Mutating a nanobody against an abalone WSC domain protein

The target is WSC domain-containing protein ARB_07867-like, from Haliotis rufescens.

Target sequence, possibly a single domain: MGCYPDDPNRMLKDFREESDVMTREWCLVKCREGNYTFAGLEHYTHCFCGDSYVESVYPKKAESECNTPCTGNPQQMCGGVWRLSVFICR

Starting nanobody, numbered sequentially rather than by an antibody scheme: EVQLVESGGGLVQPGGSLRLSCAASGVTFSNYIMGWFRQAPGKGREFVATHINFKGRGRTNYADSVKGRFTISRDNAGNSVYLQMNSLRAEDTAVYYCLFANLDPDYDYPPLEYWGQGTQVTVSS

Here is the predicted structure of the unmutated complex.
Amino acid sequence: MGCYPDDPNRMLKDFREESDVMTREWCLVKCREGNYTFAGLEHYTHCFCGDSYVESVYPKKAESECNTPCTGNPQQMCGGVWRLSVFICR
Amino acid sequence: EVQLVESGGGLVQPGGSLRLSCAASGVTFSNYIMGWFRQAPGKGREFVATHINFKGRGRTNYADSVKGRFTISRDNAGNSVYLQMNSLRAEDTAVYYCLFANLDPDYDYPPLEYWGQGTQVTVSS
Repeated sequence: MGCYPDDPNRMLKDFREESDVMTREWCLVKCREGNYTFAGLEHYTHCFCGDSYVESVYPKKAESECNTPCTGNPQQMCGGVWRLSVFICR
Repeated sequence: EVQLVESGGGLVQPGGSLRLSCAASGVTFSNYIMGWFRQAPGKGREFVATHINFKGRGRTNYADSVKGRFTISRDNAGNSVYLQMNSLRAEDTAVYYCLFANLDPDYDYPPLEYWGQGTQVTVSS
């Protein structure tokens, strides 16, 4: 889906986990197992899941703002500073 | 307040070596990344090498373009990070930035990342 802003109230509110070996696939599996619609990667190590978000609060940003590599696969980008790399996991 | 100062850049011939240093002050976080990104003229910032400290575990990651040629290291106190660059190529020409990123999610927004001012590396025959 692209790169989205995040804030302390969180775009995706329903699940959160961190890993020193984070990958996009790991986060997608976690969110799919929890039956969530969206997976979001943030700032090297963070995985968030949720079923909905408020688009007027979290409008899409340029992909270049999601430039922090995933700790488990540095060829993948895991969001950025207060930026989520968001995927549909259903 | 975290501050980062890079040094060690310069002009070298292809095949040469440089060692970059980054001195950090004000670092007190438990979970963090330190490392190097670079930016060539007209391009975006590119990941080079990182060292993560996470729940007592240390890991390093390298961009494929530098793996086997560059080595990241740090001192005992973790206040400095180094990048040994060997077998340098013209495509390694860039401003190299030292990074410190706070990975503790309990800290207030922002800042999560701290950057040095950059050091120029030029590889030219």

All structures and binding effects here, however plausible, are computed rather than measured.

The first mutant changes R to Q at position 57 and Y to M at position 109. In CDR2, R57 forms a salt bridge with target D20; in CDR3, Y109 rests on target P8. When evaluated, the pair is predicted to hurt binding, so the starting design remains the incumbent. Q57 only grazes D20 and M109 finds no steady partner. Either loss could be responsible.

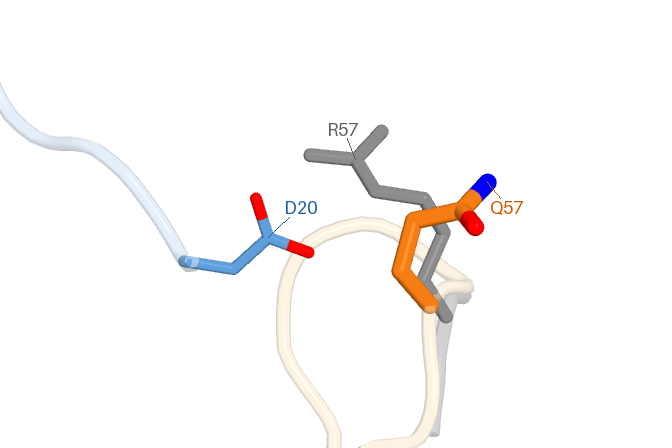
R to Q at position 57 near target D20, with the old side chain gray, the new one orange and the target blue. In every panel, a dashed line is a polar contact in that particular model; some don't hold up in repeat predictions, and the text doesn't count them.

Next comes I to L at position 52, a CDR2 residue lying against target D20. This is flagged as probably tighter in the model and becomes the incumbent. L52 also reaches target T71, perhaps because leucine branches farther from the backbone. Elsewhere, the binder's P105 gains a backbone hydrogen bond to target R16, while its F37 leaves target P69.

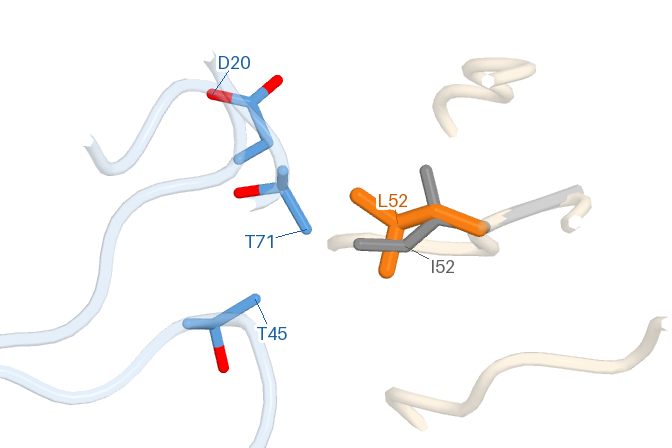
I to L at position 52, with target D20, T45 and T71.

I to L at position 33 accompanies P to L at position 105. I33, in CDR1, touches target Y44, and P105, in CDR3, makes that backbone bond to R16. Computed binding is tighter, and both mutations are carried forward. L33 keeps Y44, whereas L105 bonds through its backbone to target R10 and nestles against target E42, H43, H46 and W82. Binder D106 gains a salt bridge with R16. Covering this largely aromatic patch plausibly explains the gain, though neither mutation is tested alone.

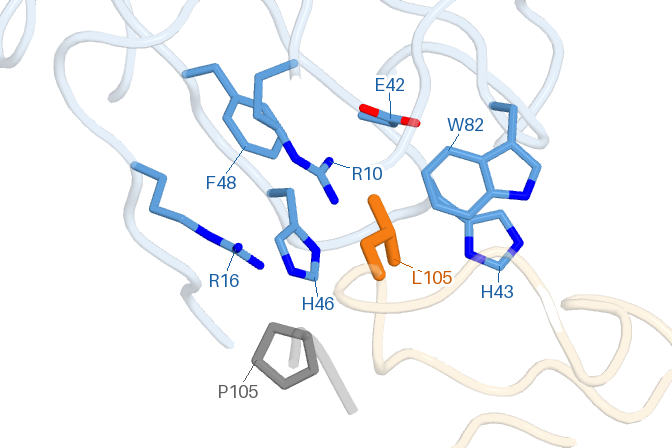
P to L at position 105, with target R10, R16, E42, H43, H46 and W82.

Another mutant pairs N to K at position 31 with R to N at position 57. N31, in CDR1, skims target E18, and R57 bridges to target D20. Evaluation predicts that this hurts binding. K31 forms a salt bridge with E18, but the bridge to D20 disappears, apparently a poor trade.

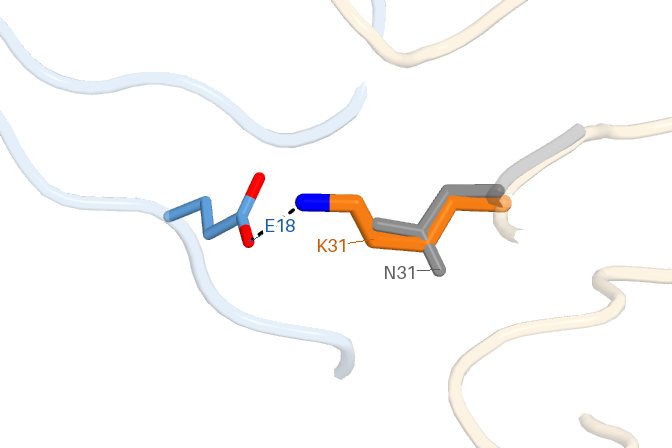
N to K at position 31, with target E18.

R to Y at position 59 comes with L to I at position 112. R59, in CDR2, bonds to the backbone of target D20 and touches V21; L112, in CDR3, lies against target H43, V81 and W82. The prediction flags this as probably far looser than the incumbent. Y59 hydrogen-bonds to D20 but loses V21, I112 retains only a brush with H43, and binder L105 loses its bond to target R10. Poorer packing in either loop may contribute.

Action item » Sift through the entries and copy every line with "nanobody".

Result for this task »
Mutating a nanobody against an abalone WSC domain protein
Starting nanobody, numbered sequentially rather than by an antibody scheme: EVQLVESGGGLVQPGGSLRLSCAASGVTFSNYIMGWFRQAPGKGREFVATHINFKGRGRTNYADSVKGRFTISRDNAGNSVYLQMNSLRAEDTAVYYCLFANLDPDYDYPPLEYWGQGTQVTVSS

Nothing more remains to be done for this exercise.